# [ACTION ITEM]
Without the pictures, set down exactly the lines from the one that contains "(5) For p.Arg55Met" to the end of the entries, both included, and nothing besides.

START EXERCISE DATA

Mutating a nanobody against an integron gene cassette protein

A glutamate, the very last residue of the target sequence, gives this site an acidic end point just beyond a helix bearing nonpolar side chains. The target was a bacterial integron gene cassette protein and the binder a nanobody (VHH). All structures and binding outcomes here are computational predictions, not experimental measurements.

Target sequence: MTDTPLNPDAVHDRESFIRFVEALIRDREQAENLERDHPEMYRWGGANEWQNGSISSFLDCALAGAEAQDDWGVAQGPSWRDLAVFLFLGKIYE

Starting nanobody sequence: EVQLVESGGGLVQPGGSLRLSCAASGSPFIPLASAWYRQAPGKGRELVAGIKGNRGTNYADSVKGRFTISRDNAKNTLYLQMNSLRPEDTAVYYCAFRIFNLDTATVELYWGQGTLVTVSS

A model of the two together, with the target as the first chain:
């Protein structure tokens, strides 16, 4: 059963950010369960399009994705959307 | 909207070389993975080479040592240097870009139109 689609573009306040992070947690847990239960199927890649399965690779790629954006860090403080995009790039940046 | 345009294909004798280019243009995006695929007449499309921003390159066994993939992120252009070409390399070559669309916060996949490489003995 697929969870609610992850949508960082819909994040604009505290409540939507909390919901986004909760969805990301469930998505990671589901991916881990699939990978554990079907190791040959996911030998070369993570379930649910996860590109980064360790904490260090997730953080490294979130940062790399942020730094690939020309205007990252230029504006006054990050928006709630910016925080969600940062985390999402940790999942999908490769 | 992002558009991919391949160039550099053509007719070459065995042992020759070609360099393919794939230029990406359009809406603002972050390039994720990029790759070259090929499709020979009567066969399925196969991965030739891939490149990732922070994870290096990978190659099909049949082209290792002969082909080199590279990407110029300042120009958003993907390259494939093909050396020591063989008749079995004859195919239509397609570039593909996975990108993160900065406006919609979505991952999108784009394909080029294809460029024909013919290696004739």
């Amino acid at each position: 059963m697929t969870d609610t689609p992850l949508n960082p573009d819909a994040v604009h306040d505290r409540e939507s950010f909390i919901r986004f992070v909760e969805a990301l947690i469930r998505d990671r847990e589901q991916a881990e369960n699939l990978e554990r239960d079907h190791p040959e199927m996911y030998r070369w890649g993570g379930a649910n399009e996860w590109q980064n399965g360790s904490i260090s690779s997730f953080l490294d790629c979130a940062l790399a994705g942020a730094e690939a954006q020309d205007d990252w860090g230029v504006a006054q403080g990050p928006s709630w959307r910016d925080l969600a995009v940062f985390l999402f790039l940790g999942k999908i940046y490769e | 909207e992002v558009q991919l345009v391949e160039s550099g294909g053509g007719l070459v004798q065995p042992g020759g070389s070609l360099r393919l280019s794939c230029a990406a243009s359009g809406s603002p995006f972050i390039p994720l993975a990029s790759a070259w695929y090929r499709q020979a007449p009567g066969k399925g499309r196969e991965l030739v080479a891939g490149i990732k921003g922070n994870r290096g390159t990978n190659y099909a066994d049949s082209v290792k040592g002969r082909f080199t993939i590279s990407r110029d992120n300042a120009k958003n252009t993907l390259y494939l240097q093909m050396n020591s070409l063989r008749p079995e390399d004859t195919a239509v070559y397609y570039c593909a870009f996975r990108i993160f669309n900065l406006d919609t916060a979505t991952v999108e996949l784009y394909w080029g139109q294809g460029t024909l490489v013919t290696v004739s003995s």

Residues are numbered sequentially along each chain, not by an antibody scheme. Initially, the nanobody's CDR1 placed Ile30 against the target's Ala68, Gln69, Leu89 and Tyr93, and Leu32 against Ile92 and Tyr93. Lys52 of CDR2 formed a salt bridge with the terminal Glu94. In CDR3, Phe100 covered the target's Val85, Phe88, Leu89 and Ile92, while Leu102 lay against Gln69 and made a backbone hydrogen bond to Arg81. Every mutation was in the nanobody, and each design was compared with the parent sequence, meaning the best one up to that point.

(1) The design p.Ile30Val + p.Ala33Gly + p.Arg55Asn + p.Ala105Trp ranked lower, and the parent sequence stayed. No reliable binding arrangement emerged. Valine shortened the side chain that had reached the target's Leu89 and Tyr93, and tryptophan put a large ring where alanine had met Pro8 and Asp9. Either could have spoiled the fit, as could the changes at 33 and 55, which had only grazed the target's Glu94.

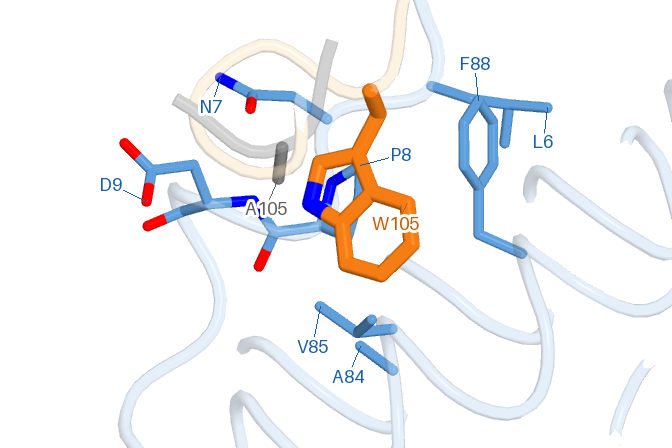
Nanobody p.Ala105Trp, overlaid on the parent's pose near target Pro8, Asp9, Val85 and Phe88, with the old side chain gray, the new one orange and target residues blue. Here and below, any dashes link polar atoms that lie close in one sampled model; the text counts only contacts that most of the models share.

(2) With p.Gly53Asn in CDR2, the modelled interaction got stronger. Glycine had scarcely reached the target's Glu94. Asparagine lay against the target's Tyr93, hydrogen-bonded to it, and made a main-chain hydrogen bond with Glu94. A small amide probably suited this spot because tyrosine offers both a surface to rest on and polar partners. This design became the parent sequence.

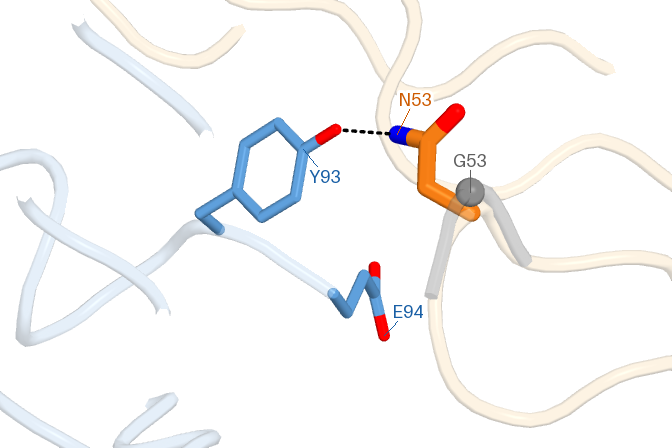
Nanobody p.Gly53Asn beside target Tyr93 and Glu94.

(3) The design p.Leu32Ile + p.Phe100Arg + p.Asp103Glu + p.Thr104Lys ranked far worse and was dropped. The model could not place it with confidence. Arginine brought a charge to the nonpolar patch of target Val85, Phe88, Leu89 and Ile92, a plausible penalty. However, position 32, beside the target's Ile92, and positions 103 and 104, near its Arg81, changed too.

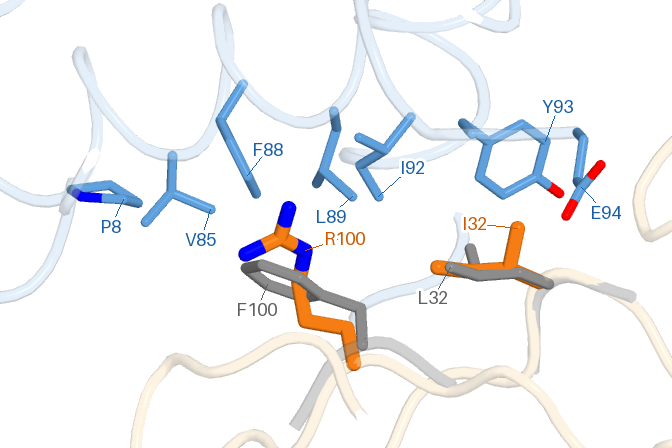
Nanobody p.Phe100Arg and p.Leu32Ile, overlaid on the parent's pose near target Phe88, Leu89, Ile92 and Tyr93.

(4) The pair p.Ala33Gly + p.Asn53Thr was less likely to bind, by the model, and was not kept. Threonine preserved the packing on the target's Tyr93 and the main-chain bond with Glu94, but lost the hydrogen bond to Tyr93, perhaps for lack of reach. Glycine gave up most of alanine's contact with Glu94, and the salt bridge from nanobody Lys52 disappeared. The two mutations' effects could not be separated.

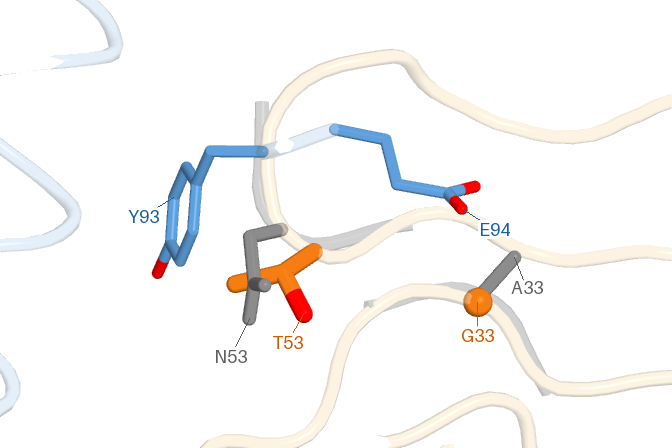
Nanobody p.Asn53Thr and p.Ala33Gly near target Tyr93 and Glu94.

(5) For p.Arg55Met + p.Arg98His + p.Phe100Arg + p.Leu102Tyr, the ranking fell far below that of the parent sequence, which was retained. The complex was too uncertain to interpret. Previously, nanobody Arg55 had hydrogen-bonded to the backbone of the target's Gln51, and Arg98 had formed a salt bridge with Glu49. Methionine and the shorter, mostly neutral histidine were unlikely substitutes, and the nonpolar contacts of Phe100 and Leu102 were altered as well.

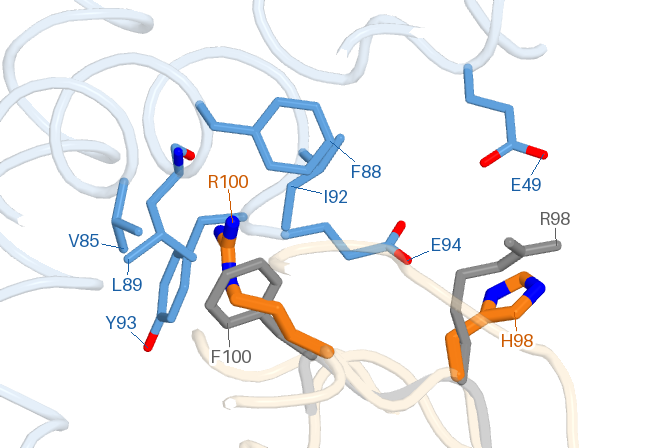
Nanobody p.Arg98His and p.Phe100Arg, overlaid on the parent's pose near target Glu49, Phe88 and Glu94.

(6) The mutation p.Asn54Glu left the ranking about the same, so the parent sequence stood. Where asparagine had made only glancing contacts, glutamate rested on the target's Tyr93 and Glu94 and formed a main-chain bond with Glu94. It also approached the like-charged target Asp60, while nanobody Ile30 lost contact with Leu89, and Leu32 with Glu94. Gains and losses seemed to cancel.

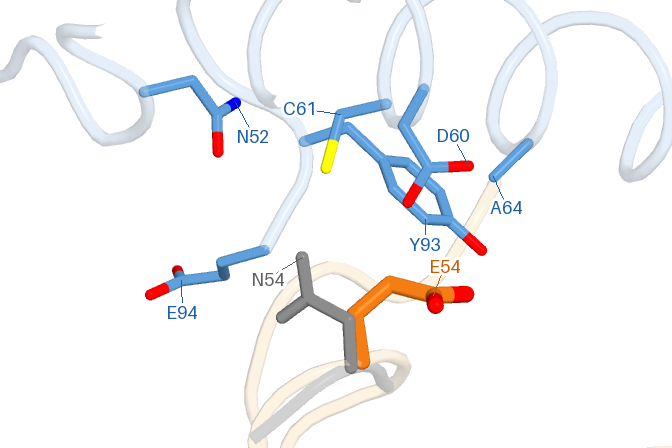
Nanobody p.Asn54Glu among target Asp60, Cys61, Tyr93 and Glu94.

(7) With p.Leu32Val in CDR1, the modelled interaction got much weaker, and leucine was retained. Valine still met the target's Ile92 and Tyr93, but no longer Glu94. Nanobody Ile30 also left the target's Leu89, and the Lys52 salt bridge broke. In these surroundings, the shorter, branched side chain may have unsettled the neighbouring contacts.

END EXERCISE DATA

# [SOLUTION FOR THIS TASK]
(5) For p.Arg55Met + p.Arg98His + p.Phe100Arg + p.Leu102Tyr, the ranking fell far below that of the parent sequence, which was retained. The complex was too uncertain to interpret. Previously, nanobody Arg55 had hydrogen-bonded to the backbone of the target's Gln51, and Arg98 had formed a salt bridge with Glu49. Methionine and the shorter, mostly neutral histidine were unlikely substitutes, and the nonpolar contacts of Phe100 and Leu102 were altered as well.

Nanobody p.Arg98His and p.Phe100Arg, overlaid on the parent's pose near target Glu49, Phe88 and Glu94.

(6) The mutation p.Asn54Glu left the ranking about the same, so the parent sequence stood. Where asparagine had made only glancing contacts, glutamate rested on the target's Tyr93 and Glu94 and formed a main-chain bond with Glu94. It also approached the like-charged target Asp60, while nanobody Ile30 lost contact with Leu89, and Leu32 with Glu94. Gains and losses seemed to cancel.

Nanobody p.Asn54Glu among target Asp60, Cys61, Tyr93 and Glu94.

(7) With p.Leu32Val in CDR1, the modelled interaction got much weaker, and leucine was retained. Valine still met the target's Ile92 and Tyr93, but no longer Glu94. Nanobody Ile30 also left the target's Leu89, and the Lys52 salt bridge broke. In these surroundings, the shorter, branched side chain may have unsettled the neighbouring contacts.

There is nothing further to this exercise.